====== The data

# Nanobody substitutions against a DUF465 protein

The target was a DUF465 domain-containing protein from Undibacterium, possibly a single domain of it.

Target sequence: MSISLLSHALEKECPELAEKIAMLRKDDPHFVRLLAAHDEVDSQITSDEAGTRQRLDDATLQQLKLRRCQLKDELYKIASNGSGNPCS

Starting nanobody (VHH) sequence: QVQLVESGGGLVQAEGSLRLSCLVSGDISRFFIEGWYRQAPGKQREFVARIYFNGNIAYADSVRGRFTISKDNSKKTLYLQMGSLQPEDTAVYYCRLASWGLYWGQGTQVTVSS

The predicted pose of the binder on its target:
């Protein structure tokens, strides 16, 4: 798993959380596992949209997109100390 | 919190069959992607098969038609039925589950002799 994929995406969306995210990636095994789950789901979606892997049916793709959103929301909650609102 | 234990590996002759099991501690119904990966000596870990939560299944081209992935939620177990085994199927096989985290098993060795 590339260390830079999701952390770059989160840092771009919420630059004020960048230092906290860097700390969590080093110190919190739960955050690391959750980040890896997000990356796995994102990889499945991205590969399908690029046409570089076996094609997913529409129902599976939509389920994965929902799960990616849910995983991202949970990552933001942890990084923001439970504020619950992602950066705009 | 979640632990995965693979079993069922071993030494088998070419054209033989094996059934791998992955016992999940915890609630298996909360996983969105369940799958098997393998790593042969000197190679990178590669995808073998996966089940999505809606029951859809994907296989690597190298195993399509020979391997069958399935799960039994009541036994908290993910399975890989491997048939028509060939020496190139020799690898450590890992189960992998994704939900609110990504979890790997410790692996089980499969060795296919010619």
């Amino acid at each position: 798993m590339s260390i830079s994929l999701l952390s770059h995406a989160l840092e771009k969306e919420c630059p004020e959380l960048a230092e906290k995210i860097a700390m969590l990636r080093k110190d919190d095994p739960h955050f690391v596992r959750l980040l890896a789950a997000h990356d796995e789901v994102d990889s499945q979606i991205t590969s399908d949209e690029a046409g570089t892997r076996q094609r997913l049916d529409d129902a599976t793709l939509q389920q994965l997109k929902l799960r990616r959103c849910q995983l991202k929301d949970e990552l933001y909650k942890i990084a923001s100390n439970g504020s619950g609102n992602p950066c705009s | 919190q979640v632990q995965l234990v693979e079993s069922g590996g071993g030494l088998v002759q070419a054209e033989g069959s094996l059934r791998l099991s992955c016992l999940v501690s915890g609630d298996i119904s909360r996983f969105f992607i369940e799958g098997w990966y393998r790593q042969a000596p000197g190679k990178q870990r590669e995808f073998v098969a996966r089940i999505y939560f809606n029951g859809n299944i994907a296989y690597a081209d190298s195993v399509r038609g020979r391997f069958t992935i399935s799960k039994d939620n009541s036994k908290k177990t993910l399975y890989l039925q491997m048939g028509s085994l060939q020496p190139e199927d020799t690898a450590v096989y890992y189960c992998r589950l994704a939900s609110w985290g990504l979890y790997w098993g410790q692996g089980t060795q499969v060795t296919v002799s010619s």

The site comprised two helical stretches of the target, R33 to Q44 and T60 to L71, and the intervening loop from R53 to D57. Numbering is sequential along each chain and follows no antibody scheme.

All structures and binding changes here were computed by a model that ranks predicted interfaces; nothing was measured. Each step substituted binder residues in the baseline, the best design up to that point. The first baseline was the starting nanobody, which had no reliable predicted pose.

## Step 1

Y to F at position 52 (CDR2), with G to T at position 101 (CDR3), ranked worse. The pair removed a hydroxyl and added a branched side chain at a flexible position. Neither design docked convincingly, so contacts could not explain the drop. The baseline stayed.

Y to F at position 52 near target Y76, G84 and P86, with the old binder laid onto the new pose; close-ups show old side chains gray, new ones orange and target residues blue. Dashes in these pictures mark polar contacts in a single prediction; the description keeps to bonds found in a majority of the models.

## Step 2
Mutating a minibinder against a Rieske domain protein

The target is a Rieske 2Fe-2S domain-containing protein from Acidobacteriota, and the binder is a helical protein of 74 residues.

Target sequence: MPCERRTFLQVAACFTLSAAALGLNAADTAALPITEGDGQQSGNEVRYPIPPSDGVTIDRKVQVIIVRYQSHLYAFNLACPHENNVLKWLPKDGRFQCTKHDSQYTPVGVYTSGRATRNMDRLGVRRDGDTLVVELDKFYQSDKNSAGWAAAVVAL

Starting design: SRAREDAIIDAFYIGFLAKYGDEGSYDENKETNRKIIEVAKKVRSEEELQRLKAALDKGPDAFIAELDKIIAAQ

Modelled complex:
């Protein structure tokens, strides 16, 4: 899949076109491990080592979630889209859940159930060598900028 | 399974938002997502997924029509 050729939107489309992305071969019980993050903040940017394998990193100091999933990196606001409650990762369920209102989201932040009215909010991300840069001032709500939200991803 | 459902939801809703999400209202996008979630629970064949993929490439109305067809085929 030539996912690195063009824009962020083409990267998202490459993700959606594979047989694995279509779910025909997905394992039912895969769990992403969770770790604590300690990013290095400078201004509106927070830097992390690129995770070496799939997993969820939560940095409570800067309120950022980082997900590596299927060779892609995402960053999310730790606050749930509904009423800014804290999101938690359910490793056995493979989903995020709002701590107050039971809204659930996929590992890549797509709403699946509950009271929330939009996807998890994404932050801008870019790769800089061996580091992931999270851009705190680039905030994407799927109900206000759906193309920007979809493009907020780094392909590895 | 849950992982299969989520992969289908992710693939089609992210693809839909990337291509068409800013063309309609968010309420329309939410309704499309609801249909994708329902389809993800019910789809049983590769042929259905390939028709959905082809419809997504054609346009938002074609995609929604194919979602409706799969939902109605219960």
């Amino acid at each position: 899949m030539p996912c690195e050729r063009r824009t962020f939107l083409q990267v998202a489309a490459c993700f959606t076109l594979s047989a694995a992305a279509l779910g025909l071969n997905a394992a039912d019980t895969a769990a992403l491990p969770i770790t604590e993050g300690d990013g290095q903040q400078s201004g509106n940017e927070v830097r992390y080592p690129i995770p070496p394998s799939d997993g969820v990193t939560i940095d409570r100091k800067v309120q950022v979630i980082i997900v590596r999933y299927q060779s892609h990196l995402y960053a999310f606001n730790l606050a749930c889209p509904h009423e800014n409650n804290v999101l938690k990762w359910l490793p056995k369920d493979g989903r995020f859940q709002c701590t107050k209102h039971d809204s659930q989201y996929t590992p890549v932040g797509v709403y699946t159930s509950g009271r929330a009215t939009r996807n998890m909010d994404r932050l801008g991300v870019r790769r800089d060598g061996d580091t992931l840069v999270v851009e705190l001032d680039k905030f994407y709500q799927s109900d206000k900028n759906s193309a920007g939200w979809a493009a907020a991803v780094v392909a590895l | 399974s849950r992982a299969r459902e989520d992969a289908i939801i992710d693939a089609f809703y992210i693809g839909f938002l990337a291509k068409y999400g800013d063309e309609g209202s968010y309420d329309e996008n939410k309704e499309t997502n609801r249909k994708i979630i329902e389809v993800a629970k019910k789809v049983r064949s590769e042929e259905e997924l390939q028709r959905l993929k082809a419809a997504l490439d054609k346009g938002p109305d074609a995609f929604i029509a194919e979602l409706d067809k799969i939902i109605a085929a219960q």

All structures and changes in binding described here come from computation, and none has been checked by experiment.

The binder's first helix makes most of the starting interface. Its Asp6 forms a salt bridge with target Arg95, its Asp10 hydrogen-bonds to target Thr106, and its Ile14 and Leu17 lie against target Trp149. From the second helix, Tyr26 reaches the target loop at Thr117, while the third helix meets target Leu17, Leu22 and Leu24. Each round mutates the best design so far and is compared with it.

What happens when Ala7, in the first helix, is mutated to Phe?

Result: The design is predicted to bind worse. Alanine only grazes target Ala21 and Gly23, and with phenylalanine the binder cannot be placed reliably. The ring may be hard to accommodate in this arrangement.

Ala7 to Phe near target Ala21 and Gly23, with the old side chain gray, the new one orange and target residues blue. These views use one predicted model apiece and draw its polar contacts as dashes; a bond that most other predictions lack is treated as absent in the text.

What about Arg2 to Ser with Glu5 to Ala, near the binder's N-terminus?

============

Problem requirements
Please repeat word for word the lines above that run from the beginning through the line containing "The predicted pose", keeping both the first and that last line.

Reply to the exercise
# Nanobody substitutions against a DUF465 protein

The target was a DUF465 domain-containing protein from Undibacterium, possibly a single domain of it.

Target sequence: MSISLLSHALEKECPELAEKIAMLRKDDPHFVRLLAAHDEVDSQITSDEAGTRQRLDDATLQQLKLRRCQLKDELYKIASNGSGNPCS

Starting nanobody (VHH) sequence: QVQLVESGGGLVQAEGSLRLSCLVSGDISRFFIEGWYRQAPGKQREFVARIYFNGNIAYADSVRGRFTISKDNSKKTLYLQMGSLQPEDTAVYYCRLASWGLYWGQGTQVTVSS

The predicted pose of the binder on its target:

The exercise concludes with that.